Case report
An 81-year-old man was referred to our hospital for the treatment of liver cancer. He had chronic liver disease due to significant alcoholic consumption. Enhanced computed tomography (CT) showed a liver tumor with marginal enhancement in the arterial phase at 28 mm in diameter in the right hepatic lobe (Figure 1a).
He underwent right hepatic lobectomy, and the tumor was completely resected. A gross examination showed a firm, solid yellowish white to tan-gray mass (Figure 1b). A histological examination revealed components of both HCC and cholangiocarcinoma. Hematoxylin-eosin staining showed a trabecular-sinusoidal growth pattern, morphologically consistent with HCC (Figure 1c and 1d), and glandular formations pattern, supportive of cholangiocarcinoma (Figure 1c and 1e). Immunohistochemical staining showed that the HCC regions were positive for Hepa-para-1 (Figure 1f), and the cholangiocarcinoma regions were negative for heap-para-1 (Figure 1f), positive for CK 19 (Figure 1g), and positive for CD 56 (Figure 1h). The patient was therefore pathologically diagnosed with CHC.
Both the HCC and cholangiocarcinoma regions were negative for PD-L1 (Figure 1i and 1j). The microsatellite instability status was also negative. The surrounding liver tissue had steatosis with macrovesicular and fibrosis, suggesting alcoholic liver disease.
He underwent adjuvant chemotherapy with TS-1 at 80 mg/day, but CT showed multiple lymph node metastases at 13 months after surgical treatment. He received systemic chemotherapy with gemcitabine and cisplatin (GEM/CDDP), but we had to discontinue the GEM/CDDP therapy due to a severe rash. Because lenvatinib was recommended for first-line HCC treatment at that time, we administered lenvatinib at 8 mg/day for 4 months. However, we ultimately had to discontinue lenvatinib treatment due to grade 3 decreased appetite. Because Atez/Bev became available in Japan after the end of the lenvatinib treatment, we decided to administer combination therapy with Atez/Bev, following institutional review broad approval and the acquisition of written informed consent from the patient.

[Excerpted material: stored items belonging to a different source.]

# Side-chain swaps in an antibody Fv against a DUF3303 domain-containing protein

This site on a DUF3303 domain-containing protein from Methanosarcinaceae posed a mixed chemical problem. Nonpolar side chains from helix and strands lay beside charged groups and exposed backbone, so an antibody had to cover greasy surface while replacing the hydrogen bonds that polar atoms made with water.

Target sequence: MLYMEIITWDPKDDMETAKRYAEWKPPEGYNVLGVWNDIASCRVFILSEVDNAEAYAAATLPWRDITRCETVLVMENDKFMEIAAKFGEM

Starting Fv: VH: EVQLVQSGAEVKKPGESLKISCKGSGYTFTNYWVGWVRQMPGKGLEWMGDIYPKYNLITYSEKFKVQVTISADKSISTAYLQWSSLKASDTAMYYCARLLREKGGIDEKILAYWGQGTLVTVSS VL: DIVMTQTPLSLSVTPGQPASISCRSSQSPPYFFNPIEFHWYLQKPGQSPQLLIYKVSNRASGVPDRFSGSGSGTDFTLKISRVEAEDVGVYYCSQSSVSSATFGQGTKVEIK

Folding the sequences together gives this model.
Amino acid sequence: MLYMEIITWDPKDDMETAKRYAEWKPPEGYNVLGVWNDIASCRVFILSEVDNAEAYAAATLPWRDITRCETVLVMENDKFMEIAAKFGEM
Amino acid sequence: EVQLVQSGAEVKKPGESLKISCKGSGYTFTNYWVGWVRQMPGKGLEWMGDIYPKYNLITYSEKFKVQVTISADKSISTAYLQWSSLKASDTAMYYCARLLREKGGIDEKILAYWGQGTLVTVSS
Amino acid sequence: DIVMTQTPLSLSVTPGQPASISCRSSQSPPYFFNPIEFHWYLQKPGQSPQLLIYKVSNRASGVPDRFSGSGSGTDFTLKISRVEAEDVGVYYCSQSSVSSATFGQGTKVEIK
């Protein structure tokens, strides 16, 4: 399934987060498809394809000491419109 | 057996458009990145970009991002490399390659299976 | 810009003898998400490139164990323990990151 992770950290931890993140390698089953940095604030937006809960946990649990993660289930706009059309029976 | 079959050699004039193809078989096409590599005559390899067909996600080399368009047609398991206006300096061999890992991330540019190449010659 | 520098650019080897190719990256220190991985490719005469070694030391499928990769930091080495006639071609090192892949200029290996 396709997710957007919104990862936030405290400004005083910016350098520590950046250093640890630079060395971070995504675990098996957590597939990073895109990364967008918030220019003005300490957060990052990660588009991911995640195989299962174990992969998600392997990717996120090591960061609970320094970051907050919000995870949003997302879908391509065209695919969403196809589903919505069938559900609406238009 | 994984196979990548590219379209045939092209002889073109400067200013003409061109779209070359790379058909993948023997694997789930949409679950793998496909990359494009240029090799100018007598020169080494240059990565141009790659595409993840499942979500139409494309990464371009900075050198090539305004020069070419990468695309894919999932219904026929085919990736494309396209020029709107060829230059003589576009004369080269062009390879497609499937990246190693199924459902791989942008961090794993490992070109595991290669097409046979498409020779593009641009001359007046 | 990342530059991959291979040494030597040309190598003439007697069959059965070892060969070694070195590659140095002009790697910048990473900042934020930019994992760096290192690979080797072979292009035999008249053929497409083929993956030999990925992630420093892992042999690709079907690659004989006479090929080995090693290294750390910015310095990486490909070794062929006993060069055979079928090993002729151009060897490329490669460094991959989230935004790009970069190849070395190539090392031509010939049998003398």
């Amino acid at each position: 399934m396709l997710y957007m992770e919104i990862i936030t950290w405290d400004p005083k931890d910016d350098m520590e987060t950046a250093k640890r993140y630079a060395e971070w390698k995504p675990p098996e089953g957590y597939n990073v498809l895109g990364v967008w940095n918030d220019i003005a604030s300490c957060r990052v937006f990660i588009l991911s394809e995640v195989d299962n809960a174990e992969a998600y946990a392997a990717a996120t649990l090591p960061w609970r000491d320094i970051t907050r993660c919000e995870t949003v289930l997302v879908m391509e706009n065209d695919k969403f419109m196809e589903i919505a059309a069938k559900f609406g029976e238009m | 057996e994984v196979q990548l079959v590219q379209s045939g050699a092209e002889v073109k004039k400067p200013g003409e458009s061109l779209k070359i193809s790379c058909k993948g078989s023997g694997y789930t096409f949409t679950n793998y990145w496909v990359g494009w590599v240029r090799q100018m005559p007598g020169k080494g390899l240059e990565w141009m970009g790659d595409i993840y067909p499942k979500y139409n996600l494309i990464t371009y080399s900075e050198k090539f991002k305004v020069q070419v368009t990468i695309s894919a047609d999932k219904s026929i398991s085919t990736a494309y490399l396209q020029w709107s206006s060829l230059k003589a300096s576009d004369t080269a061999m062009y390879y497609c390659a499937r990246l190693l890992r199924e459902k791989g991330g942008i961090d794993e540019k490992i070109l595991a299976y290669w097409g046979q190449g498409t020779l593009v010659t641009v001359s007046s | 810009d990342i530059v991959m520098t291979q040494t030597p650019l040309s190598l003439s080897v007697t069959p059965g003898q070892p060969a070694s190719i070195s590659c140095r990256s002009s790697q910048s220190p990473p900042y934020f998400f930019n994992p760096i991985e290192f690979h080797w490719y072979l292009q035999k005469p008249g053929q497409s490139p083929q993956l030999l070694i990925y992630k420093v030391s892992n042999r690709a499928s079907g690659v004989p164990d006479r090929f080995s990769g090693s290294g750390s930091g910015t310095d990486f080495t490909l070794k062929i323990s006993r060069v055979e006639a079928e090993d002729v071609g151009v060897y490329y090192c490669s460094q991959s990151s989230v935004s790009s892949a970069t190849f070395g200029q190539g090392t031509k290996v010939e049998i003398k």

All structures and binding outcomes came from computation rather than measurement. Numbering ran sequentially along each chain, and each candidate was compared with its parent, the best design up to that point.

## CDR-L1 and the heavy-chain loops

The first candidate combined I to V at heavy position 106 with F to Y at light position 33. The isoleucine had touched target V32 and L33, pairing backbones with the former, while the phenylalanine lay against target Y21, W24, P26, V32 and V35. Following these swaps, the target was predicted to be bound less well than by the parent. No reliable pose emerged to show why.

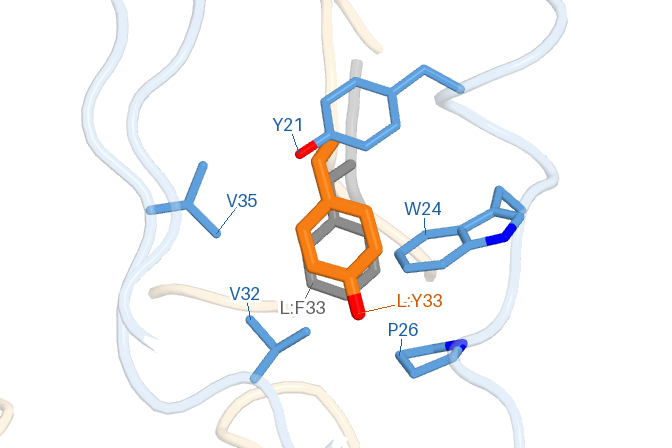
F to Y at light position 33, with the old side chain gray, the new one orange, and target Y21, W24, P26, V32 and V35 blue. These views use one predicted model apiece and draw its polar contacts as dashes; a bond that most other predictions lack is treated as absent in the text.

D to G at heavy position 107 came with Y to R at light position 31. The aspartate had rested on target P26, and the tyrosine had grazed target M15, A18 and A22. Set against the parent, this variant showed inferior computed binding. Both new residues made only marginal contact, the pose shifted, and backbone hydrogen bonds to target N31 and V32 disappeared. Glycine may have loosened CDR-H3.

The laboratory findings before Atez/Bev treatment are shown in Table 1. The platelet count and hepatobiliary enzyme values were within the normal limits. Both hepatitis B surface antigen and hepatitis C virus antibody were negative. The serum levels of alpha-fetoprotein (AFP), des-gamma-carboxy prothrombin (DCP), carcinoembryonic antigen (CEA), and carbohydrate antigen 19-9 (CA19-9) were also within the normal ranges. Regarding the liver function, the Child-Pugh classification was grade A (5 points), and the albumin-bilirubin (ALBI) score was calculated to be -2.92, resulting in an assignment of ALBI grade 1. Enhanced CT showed enlarged systemic lymph nodes around the abdominal aorta, behind the inferior vena cava, and at the anterior cervical region, suggestive of multiple lymph node metastases (Figure 2).

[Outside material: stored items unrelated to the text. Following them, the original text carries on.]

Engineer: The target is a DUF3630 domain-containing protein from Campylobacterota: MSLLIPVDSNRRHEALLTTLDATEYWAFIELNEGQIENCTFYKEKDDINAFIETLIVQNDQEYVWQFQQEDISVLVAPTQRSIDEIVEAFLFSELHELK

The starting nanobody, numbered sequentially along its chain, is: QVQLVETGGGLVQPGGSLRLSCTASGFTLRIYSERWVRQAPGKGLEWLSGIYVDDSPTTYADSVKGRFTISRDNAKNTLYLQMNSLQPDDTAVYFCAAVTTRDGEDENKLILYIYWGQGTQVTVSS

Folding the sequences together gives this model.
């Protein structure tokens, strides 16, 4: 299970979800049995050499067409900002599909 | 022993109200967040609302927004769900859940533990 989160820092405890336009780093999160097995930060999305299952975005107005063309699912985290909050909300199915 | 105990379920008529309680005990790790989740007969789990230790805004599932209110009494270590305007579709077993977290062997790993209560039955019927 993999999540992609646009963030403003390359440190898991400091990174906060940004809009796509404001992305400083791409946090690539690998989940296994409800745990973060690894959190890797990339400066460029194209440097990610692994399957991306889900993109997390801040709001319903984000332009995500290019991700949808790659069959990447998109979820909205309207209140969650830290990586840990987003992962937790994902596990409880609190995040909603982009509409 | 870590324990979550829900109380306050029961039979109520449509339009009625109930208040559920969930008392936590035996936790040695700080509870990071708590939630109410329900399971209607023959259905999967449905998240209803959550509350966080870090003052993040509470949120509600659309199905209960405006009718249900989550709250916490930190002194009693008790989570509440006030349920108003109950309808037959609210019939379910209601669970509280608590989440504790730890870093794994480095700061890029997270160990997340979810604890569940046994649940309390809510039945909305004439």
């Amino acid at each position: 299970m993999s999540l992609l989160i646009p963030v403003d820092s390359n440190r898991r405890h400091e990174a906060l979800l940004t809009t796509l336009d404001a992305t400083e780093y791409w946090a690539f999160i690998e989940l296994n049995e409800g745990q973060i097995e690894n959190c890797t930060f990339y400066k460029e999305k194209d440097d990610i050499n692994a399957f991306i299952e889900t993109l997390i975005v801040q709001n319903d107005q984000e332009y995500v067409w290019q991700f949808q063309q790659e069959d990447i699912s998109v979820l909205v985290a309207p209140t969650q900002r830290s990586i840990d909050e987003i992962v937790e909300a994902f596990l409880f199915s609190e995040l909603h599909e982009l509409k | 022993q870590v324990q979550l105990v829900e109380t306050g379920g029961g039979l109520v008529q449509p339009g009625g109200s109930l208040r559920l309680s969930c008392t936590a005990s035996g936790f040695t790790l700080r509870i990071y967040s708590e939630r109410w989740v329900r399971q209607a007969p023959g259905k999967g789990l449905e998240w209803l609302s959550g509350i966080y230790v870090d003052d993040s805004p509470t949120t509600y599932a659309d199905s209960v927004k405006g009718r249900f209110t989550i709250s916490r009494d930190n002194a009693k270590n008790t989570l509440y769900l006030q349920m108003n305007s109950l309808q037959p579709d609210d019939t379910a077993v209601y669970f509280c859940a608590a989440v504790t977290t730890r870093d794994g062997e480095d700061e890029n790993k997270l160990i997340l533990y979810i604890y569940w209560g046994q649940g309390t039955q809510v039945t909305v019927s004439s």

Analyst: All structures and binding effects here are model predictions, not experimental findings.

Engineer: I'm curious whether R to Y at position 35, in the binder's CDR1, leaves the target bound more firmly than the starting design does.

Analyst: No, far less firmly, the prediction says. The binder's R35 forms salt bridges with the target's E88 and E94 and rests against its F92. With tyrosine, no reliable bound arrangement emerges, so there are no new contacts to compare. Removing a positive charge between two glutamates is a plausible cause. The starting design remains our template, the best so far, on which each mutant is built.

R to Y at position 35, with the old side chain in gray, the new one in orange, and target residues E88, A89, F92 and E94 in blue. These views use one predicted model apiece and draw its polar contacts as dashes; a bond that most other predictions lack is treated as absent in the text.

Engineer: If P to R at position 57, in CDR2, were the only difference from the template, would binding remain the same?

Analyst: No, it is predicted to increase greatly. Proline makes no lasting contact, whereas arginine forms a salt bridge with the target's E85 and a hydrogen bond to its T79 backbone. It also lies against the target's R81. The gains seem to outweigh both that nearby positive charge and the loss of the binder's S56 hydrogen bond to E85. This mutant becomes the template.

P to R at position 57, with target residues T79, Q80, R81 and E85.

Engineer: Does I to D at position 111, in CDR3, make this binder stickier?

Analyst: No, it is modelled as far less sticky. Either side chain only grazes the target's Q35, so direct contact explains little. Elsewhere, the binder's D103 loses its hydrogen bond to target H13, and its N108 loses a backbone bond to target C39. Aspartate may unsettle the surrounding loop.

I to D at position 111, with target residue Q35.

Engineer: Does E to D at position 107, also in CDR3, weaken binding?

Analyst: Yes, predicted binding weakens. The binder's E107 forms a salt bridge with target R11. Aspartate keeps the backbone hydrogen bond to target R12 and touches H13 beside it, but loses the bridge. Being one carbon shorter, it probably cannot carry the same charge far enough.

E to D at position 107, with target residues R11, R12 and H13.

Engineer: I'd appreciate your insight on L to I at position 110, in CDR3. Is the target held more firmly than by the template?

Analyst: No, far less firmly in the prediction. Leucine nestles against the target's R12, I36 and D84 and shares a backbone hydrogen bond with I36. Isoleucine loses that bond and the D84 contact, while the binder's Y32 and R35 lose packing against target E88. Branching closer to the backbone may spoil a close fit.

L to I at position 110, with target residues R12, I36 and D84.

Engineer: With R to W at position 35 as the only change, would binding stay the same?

We started treatment at 1200 mg atezolizumab and 15 mg/kg of body weight bevacizumab every 3 weeks. CT after two cycles of therapy showed mild shrinkage of enlarged lymph nodes and the response rate per RECIST was determined to be stable disease (SD) (Figure 3). Due to the presence of ascites, we interrupted bevacizumab and continued atezolizumab monotherapy at the third, fourth, and fifth cycles. CT after five cycles showed a lasting tumor response. We resumed bevacizumab treatment combined with atezolizumab at the sixth and seventh cycles owing to the improvement of edema by diuretics. We deemed him to have stable diseases on CT after seven cycles of treatment. We continued atezolizumab monotherapy at the eighth and ninth cycles due to bevacizumab-related adverse events, such as fatigue, decreased appetite, and proteinuria. After 10 cycles of treatment, CT showed the regrowth of enlarged lymph nodes and the response rate per RECIST was determined to the progressive disease (PD). Therefore, Atez/Bev treatment was discontinued, and the patient ultimately achieved a 7.5-month progression-free survival (PFS). At 28 months after the initial hepatic treatment (15 months after initiation of systemic therapy), the patient was still alive. The overall clinical course is shown in Figure 4.